### Exercise
Once the line holding "Advisor: Computed binding goes down." is found in the entries below, transcribe exactly every line up to and including the one holding "User: Binder R24, in", but leave out the pictures.

Supplied material START

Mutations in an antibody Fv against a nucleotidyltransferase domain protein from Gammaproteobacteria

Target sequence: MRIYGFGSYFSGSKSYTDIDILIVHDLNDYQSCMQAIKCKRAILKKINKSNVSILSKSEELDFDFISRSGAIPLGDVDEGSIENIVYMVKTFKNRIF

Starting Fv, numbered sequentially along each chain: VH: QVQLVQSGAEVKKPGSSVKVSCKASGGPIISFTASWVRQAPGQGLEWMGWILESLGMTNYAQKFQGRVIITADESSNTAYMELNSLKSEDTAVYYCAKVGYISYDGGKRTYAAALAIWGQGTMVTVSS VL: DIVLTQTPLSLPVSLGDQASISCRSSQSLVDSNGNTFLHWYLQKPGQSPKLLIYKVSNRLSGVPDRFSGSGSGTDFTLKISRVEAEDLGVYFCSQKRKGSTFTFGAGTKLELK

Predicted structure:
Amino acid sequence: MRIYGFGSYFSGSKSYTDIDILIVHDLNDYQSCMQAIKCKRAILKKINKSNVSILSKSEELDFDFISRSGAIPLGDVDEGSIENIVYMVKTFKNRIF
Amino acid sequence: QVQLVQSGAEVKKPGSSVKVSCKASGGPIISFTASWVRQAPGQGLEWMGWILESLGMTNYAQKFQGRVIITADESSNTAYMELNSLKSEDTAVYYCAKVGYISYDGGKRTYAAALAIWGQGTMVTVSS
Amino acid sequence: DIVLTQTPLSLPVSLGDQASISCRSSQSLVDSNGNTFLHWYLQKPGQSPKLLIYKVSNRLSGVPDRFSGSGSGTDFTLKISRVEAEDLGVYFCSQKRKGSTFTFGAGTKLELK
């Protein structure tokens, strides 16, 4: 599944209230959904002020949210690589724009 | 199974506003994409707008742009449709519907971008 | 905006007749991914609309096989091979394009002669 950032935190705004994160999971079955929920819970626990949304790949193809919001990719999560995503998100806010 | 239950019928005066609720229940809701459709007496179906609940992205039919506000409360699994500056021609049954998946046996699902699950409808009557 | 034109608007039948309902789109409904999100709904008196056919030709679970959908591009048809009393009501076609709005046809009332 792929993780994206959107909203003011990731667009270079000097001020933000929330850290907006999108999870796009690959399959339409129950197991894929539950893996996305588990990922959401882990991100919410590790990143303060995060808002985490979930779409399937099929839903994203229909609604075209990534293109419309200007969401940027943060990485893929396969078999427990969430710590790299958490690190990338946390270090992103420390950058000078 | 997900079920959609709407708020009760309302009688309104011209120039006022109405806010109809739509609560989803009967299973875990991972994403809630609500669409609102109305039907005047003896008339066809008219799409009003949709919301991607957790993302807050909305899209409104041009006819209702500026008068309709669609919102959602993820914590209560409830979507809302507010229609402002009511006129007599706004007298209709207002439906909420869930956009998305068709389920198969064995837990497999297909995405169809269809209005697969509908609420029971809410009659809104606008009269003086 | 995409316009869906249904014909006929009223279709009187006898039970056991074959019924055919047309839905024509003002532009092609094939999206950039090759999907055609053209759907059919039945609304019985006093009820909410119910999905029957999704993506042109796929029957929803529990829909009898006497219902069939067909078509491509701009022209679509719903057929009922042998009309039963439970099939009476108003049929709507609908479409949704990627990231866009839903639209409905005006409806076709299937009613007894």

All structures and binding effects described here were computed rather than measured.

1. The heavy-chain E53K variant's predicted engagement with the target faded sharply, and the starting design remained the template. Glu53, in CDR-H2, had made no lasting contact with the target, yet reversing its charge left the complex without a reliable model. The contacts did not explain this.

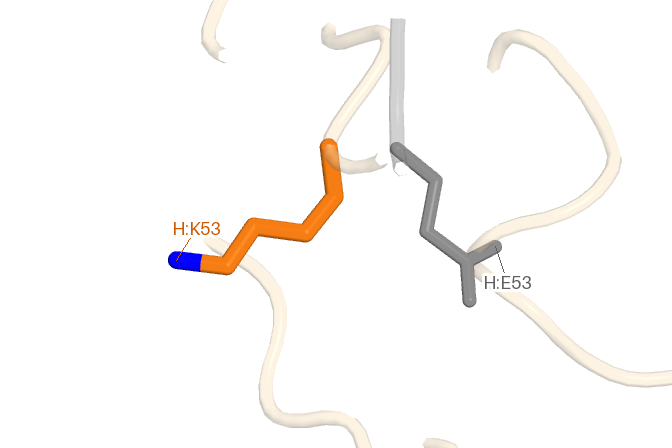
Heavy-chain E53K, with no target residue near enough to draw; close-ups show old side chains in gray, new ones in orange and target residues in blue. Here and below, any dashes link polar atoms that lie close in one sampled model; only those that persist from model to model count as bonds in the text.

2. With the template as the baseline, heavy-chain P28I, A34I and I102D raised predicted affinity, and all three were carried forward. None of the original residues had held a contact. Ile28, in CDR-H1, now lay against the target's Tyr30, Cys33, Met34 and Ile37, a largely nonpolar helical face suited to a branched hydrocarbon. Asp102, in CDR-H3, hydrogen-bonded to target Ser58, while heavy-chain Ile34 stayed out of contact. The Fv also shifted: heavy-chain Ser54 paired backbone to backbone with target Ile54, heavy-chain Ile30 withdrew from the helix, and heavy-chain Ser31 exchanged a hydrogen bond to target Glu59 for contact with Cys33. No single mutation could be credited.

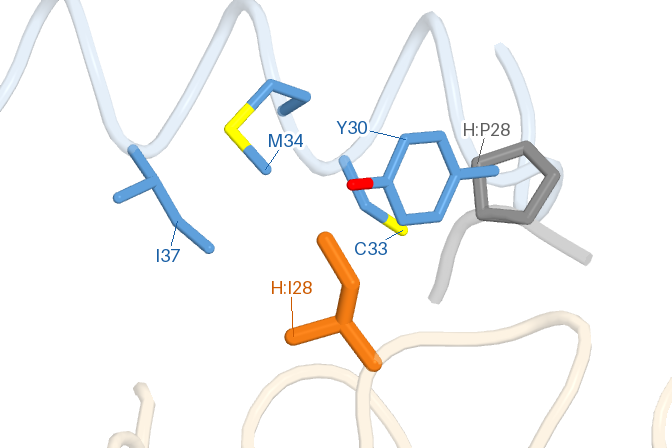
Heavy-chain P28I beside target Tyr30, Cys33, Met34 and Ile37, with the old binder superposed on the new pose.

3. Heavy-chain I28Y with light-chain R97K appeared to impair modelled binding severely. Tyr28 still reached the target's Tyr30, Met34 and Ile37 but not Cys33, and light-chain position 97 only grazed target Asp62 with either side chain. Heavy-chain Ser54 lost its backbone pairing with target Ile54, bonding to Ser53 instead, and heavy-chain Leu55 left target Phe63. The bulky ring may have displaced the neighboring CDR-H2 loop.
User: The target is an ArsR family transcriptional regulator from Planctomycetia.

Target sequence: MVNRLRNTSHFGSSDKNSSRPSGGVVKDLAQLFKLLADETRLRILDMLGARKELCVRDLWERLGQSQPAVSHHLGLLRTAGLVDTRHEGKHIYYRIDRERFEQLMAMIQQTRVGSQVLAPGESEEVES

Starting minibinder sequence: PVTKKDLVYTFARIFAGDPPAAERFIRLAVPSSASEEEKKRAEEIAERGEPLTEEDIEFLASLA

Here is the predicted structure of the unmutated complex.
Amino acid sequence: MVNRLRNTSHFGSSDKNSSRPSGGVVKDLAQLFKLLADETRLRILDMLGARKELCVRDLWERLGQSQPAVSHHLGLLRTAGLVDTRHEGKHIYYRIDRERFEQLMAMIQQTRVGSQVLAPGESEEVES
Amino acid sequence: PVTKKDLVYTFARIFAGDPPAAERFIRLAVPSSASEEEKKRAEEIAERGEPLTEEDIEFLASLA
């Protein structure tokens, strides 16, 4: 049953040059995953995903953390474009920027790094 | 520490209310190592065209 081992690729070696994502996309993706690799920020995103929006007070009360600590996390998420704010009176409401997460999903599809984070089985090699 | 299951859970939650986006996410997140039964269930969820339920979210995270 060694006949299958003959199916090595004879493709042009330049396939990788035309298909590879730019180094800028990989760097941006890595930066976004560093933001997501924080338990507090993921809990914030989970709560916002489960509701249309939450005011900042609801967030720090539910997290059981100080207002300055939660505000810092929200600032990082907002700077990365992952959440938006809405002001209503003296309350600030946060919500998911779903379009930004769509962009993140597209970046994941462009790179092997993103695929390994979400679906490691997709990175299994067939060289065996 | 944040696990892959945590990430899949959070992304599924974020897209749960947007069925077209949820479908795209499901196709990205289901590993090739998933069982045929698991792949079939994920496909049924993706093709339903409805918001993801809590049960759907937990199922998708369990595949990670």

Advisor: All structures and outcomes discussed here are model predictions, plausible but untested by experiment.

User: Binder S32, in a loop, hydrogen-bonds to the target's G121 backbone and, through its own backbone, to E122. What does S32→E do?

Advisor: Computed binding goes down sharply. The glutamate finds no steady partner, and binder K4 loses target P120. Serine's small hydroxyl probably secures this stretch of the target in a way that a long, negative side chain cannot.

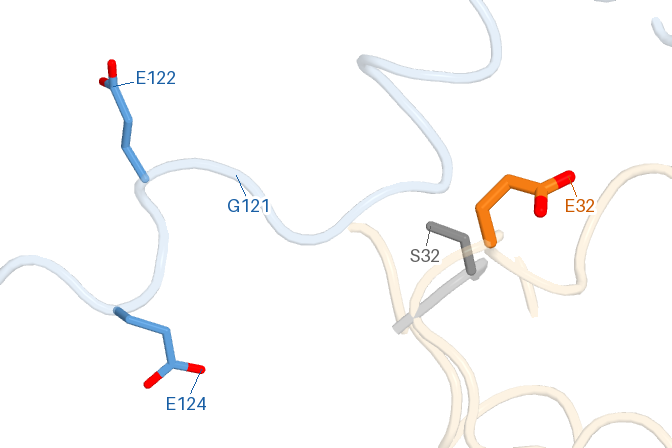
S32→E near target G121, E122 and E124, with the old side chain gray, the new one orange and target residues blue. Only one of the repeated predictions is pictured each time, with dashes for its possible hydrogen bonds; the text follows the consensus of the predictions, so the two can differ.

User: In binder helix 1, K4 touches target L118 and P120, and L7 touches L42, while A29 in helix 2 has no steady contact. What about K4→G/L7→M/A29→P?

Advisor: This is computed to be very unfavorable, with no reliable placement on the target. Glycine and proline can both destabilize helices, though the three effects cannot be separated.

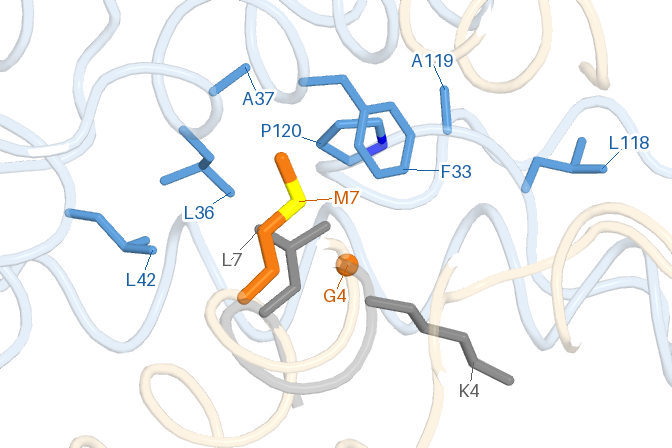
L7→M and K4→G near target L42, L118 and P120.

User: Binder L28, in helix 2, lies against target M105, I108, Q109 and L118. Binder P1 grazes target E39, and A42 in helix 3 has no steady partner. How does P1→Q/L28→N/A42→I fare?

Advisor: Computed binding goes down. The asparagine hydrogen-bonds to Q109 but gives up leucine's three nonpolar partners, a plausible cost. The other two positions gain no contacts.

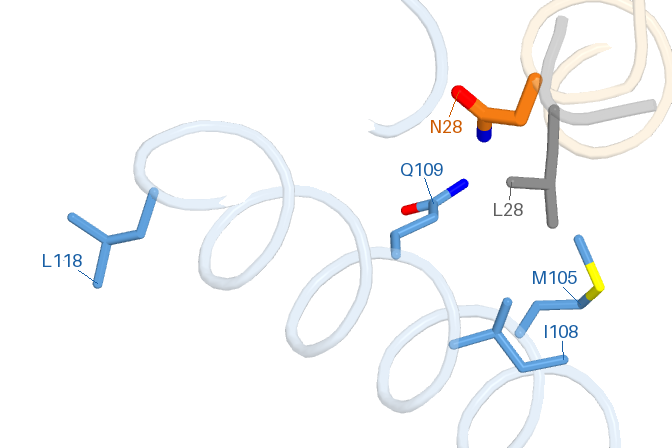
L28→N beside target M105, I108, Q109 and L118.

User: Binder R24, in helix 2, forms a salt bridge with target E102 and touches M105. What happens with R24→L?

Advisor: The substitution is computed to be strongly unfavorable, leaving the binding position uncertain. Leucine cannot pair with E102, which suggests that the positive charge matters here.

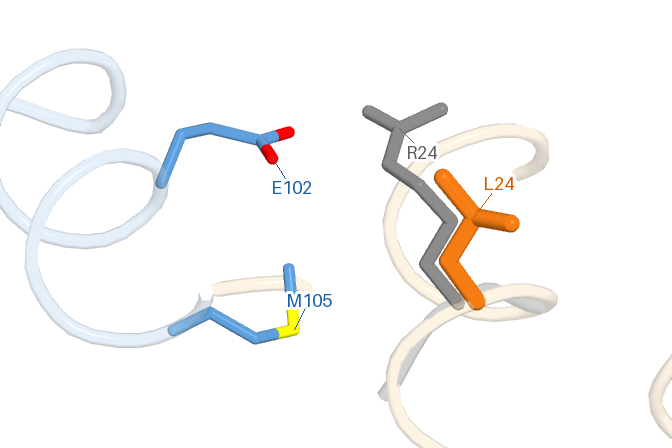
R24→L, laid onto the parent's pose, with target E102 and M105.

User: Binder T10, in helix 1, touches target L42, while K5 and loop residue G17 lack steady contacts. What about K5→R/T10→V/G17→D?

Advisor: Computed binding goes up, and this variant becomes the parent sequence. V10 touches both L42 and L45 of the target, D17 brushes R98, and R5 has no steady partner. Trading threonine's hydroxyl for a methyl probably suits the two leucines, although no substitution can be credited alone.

Supplied material END

### Your response
Advisor: Computed binding goes down. The asparagine hydrogen-bonds to Q109 but gives up leucine's three nonpolar partners, a plausible cost. The other two positions gain no contacts.

L28→N beside target M105, I108, Q109 and L118.

User: Binder R24, in helix 2, forms a salt bridge with target E102 and touches M105. What happens with R24→L?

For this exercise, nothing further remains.